USDA SLASHES DAIRY HEIFER HEADCOUNT

With the benefit of hindsight, USDA now believes there were many fewer dairy heifers on hand at the beginning of 2023 than previously thought. In its biannual Cattle inventory report, the agency slashed its estimate of the dairy heifer headcount on January 1, 2023 by 263,600 head. The revised figure shows a steep 367,000-head drop in dairy heifer supplies from 2022 to 2023. The agency reported a modest decline in the heifer head count from early 2023 to January 1, 2024, pegging the U.S. dairy heifer herd at less than 4.06 million head, a 20-year low. USDA also cut its 2023 estimate of dairy heifers ready to calve and enter the milking parlor within the year and reported a further decline for 2024, assessing the maturing heifer herd at just 2.59 million head, the lowest – by far – since the agency began tracking this figure in 2001.

The cost to raise heifers to maturity and rising beef prices have prompted more and more dairy producers to introduce beef genetics into their breeding programs.

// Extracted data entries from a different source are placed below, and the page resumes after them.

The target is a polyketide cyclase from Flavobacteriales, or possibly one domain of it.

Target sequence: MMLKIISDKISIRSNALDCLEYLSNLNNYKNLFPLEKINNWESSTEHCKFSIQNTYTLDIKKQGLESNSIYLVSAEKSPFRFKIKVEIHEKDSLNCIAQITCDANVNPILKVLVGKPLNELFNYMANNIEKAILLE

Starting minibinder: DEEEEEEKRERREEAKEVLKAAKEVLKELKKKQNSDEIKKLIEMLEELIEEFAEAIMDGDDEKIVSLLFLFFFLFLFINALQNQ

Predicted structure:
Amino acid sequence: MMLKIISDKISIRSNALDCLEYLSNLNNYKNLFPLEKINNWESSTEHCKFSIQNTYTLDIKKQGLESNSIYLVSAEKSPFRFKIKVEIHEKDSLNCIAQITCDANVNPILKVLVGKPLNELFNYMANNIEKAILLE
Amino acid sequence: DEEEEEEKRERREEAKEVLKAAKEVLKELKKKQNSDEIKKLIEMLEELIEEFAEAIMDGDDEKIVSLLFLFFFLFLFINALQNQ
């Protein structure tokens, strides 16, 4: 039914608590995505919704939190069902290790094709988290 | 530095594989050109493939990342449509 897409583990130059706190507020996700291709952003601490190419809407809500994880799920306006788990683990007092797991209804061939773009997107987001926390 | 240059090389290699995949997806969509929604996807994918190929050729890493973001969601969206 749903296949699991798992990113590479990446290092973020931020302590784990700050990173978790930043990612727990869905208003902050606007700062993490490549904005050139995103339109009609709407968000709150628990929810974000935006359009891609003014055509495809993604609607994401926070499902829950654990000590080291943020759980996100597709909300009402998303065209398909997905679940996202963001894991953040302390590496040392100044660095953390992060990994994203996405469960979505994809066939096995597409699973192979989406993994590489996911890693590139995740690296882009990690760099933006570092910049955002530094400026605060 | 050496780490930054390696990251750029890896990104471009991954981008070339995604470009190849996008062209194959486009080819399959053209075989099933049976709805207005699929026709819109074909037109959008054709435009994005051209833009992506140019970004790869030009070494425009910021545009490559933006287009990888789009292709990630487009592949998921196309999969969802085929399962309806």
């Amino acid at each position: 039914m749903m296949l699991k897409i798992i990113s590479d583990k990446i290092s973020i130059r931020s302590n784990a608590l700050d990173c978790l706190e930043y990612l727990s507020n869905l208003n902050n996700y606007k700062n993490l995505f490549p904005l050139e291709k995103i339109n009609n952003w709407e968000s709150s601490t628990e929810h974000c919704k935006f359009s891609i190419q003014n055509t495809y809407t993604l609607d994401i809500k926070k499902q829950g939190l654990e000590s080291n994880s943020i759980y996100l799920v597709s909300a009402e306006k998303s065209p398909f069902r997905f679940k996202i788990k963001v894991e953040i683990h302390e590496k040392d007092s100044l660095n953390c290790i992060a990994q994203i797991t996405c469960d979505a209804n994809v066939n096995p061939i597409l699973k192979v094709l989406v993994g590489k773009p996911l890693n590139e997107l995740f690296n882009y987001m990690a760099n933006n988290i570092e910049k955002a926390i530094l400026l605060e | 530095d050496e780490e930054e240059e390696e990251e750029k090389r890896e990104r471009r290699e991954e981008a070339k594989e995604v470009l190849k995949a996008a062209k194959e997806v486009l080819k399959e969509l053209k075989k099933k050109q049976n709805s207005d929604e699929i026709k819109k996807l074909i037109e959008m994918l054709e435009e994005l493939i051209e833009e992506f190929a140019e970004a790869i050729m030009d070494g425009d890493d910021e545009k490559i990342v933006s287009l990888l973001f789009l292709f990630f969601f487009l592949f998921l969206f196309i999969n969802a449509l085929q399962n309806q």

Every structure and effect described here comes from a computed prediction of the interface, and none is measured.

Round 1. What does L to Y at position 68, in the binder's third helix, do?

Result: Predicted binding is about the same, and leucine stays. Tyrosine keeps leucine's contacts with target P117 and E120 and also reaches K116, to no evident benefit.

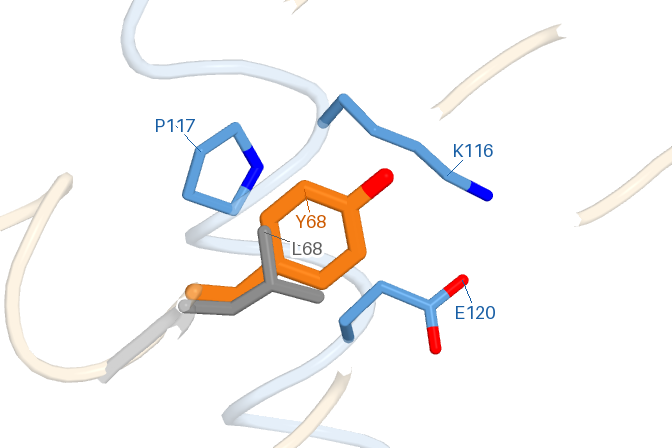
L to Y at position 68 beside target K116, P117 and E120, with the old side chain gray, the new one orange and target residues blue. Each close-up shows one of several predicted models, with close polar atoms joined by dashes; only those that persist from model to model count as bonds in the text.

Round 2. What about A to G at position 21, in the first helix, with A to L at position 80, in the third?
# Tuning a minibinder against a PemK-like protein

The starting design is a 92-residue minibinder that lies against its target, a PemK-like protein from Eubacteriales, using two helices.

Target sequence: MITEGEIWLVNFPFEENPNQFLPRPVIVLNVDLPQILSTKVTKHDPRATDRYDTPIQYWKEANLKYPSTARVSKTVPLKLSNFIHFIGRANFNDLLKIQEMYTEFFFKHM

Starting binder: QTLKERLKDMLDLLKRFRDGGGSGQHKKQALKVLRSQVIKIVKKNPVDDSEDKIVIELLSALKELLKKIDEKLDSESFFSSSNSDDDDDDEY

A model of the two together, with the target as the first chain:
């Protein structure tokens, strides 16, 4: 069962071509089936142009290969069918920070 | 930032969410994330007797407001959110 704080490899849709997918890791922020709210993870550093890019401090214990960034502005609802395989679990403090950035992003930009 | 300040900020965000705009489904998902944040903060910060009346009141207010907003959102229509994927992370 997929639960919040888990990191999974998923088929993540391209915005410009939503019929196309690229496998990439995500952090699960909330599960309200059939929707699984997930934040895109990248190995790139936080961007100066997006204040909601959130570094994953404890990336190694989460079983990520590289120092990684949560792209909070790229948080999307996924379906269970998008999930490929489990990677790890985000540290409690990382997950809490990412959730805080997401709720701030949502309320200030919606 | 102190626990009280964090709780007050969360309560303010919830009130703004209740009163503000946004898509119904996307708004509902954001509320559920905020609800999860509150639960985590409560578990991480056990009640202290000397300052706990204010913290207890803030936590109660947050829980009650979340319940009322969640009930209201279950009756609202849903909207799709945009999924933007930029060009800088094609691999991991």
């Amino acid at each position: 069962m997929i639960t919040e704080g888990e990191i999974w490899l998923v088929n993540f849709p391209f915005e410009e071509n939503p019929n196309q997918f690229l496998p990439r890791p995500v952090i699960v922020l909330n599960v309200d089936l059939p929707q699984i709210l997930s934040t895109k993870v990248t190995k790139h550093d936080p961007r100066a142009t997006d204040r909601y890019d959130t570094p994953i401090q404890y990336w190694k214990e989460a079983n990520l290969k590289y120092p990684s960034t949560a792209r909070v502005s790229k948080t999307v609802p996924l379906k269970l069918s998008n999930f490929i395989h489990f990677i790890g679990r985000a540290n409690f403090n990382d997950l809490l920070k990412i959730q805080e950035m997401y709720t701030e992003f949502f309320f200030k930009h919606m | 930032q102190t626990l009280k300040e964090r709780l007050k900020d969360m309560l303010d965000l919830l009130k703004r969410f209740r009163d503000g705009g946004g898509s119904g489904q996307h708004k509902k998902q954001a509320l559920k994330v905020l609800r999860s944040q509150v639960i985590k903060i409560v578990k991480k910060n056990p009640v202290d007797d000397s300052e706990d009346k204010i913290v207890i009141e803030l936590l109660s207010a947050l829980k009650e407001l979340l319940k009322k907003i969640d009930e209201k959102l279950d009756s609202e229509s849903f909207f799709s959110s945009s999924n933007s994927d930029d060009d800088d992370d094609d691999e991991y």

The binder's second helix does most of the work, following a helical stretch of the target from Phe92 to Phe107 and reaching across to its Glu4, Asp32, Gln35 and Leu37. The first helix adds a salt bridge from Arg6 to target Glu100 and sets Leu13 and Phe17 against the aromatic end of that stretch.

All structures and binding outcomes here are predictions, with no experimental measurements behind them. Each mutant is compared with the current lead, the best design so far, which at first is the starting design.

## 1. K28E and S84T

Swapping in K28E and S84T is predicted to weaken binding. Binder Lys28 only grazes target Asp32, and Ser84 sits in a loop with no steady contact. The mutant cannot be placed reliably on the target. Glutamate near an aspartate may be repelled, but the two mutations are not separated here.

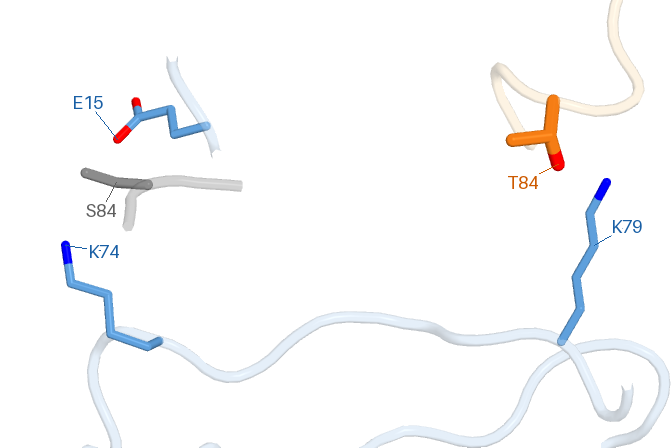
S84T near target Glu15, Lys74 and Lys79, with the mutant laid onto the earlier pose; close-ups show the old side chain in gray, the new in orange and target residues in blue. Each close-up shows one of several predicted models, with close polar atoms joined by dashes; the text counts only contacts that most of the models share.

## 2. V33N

The consequences are obvious. The industry has completely erased the glut of heifers created by the prevalence of sexed semen in the mid-2000s and the pendulum has swung to the other extreme. Tight heifer supplies forced dairy producers to rein in cull rates beginning in September, and dairy slaughter volumes have remained well below normal. In the first three weeks of the year, they lagged the 2023 pace by an astounding 24%. Every week for the past three months, dairy producers sent about 8,000 fewer cows to the packer than they did in the same week the year before. And yet, the dairy herd shrunk by 23,000 head from September to December.

If dairy producers began to shift back to a more conventional breeding program, it would take several years before today’s breeding decisions would result in more mature heifers ready to enter the milk parlor. And there is no incentive for producers to begin making that switch. Although heifer prices have climbed, many dairy producers are still better off buying heifers rather than raising them. Meanwhile, crossbred calves are more lucrative than ever. At this week’s livestock auction in New Holland, Pennsylvania, newborn Holstein bull calves sold for an average of $351.77 per head. But crossbred bull calves commanded $625, and crossbred heifer calves sold at a similar price. If these margins persist, a 1,000-cow dairy that produces crossbred bull calves can expect to earn about $100,000 more in 2024 than it would selling Holstein bull calves, before accounting for any revenue from crossbred heifers. The dairy industry is likely to struggle through short heifer supplies for years, which will limit dairy producers’ ability to expand milk output in a hurry.